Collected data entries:
>>>>>
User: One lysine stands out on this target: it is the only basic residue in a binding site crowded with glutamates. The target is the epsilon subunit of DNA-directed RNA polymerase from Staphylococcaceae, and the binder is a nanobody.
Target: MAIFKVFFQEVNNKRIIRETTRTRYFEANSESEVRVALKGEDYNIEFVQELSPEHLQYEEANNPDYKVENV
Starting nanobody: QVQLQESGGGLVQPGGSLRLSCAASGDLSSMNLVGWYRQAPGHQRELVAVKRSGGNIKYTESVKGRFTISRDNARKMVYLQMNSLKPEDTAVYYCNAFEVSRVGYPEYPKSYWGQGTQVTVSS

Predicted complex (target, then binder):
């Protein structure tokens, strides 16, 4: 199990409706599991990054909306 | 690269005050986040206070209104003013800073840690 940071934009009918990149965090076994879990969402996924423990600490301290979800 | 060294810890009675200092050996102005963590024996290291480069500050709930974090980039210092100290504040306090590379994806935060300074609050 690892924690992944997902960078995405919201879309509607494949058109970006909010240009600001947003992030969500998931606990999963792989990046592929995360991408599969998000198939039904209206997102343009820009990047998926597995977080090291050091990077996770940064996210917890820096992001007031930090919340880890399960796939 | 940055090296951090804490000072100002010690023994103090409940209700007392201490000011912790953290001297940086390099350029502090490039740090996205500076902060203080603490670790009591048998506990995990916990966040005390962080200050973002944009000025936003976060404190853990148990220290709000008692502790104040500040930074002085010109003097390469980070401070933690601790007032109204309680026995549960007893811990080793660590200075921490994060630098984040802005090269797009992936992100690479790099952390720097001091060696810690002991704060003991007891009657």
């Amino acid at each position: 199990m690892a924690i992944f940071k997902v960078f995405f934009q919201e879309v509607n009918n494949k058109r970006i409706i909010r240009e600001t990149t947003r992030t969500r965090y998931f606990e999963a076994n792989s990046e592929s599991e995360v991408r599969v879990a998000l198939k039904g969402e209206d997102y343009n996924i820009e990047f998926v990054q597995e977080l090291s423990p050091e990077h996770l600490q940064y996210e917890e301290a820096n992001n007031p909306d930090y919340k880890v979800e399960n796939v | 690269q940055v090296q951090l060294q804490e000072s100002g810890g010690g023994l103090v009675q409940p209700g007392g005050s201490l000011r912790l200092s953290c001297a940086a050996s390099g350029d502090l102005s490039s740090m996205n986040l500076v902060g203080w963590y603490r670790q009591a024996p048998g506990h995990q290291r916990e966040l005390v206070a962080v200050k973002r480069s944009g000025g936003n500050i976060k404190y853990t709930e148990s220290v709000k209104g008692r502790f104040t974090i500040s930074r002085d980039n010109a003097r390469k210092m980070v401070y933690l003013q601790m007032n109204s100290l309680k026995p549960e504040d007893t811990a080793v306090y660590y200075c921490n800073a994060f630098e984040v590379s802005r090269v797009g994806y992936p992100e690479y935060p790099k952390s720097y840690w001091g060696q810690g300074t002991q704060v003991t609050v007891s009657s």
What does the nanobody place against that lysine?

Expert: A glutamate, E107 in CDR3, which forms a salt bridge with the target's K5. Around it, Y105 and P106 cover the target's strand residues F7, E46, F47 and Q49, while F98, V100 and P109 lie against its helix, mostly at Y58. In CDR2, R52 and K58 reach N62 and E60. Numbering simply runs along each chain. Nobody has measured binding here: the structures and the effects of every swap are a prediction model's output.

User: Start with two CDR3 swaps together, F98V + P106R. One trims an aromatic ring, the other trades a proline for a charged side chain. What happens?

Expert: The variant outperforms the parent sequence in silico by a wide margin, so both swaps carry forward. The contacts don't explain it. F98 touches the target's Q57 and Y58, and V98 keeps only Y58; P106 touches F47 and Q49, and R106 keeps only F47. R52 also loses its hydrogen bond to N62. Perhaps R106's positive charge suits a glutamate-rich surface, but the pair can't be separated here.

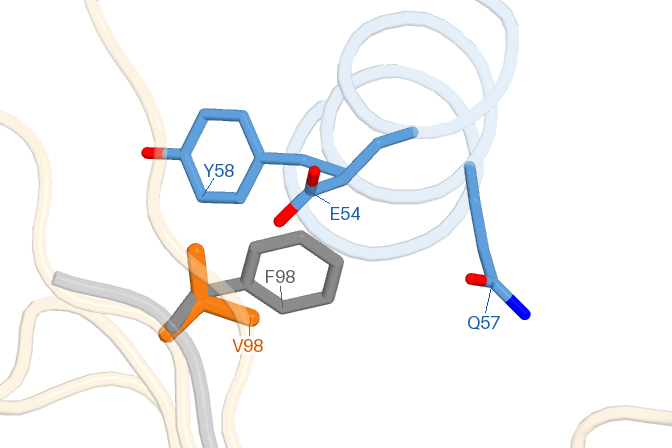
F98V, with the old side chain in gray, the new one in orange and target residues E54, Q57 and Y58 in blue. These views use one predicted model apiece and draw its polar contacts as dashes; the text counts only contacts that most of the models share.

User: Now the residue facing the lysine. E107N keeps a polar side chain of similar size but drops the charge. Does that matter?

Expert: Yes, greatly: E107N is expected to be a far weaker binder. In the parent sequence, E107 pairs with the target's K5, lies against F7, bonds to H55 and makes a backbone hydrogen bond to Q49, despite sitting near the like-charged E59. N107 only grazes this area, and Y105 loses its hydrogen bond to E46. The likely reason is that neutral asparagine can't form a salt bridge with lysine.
<<<<<
▸ DIRECTIONS
Your task is to restate every record word for word. Omit all pictures.

▸ EXERCISE ANSWER
User: One lysine stands out on this target: it is the only basic residue in a binding site crowded with glutamates. The target is the epsilon subunit of DNA-directed RNA polymerase from Staphylococcaceae, and the binder is a nanobody.
Target: MAIFKVFFQEVNNKRIIRETTRTRYFEANSESEVRVALKGEDYNIEFVQELSPEHLQYEEANNPDYKVENV
Starting nanobody: QVQLQESGGGLVQPGGSLRLSCAASGDLSSMNLVGWYRQAPGHQRELVAVKRSGGNIKYTESVKGRFTISRDNARKMVYLQMNSLKPEDTAVYYCNAFEVSRVGYPEYPKSYWGQGTQVTVSS

Predicted complex (target, then binder):
């Protein structure tokens, strides 16, 4: 199990409706599991990054909306 | 690269005050986040206070209104003013800073840690 940071934009009918990149965090076994879990969402996924423990600490301290979800 | 060294810890009675200092050996102005963590024996290291480069500050709930974090980039210092100290504040306090590379994806935060300074609050 690892924690992944997902960078995405919201879309509607494949058109970006909010240009600001947003992030969500998931606990999963792989990046592929995360991408599969998000198939039904209206997102343009820009990047998926597995977080090291050091990077996770940064996210917890820096992001007031930090919340880890399960796939 | 940055090296951090804490000072100002010690023994103090409940209700007392201490000011912790953290001297940086390099350029502090490039740090996205500076902060203080603490670790009591048998506990995990916990966040005390962080200050973002944009000025936003976060404190853990148990220290709000008692502790104040500040930074002085010109003097390469980070401070933690601790007032109204309680026995549960007893811990080793660590200075921490994060630098984040802005090269797009992936992100690479790099952390720097001091060696810690002991704060003991007891009657």
């Amino acid at each position: 199990m690892a924690i992944f940071k997902v960078f995405f934009q919201e879309v509607n009918n494949k058109r970006i409706i909010r240009e600001t990149t947003r992030t969500r965090y998931f606990e999963a076994n792989s990046e592929s599991e995360v991408r599969v879990a998000l198939k039904g969402e209206d997102y343009n996924i820009e990047f998926v990054q597995e977080l090291s423990p050091e990077h996770l600490q940064y996210e917890e301290a820096n992001n007031p909306d930090y919340k880890v979800e399960n796939v | 690269q940055v090296q951090l060294q804490e000072s100002g810890g010690g023994l103090v009675q409940p209700g007392g005050s201490l000011r912790l200092s953290c001297a940086a050996s390099g350029d502090l102005s490039s740090m996205n986040l500076v902060g203080w963590y603490r670790q009591a024996p048998g506990h995990q290291r916990e966040l005390v206070a962080v200050k973002r480069s944009g000025g936003n500050i976060k404190y853990t709930e148990s220290v709000k209104g008692r502790f104040t974090i500040s930074r002085d980039n010109a003097r390469k210092m980070v401070y933690l003013q601790m007032n109204s100290l309680k026995p549960e504040d007893t811990a080793v306090y660590y200075c921490n800073a994060f630098e984040v590379s802005r090269v797009g994806y992936p992100e690479y935060p790099k952390s720097y840690w001091g060696q810690g300074t002991q704060v003991t609050v007891s009657s």
What does the nanobody place against that lysine?

Expert: A glutamate, E107 in CDR3, which forms a salt bridge with the target's K5. Around it, Y105 and P106 cover the target's strand residues F7, E46, F47 and Q49, while F98, V100 and P109 lie against its helix, mostly at Y58. In CDR2, R52 and K58 reach N62 and E60. Numbering simply runs along each chain. Nobody has measured binding here: the structures and the effects of every swap are a prediction model's output.

User: Start with two CDR3 swaps together, F98V + P106R. One trims an aromatic ring, the other trades a proline for a charged side chain. What happens?

Expert: The variant outperforms the parent sequence in silico by a wide margin, so both swaps carry forward. The contacts don't explain it. F98 touches the target's Q57 and Y58, and V98 keeps only Y58; P106 touches F47 and Q49, and R106 keeps only F47. R52 also loses its hydrogen bond to N62. Perhaps R106's positive charge suits a glutamate-rich surface, but the pair can't be separated here.

F98V, with the old side chain in gray, the new one in orange and target residues E54, Q57 and Y58 in blue. These views use one predicted model apiece and draw its polar contacts as dashes; the text counts only contacts that most of the models share.

User: Now the residue facing the lysine. E107N keeps a polar side chain of similar size but drops the charge. Does that matter?

Expert: Yes, greatly: E107N is expected to be a far weaker binder. In the parent sequence, E107 pairs with the target's K5, lies against F7, bonds to H55 and makes a backbone hydrogen bond to Q49, despite sitting near the like-charged E59. N107 only grazes this area, and Y105 loses its hydrogen bond to E46. The likely reason is that neutral asparagine can't form a salt bridge with lysine.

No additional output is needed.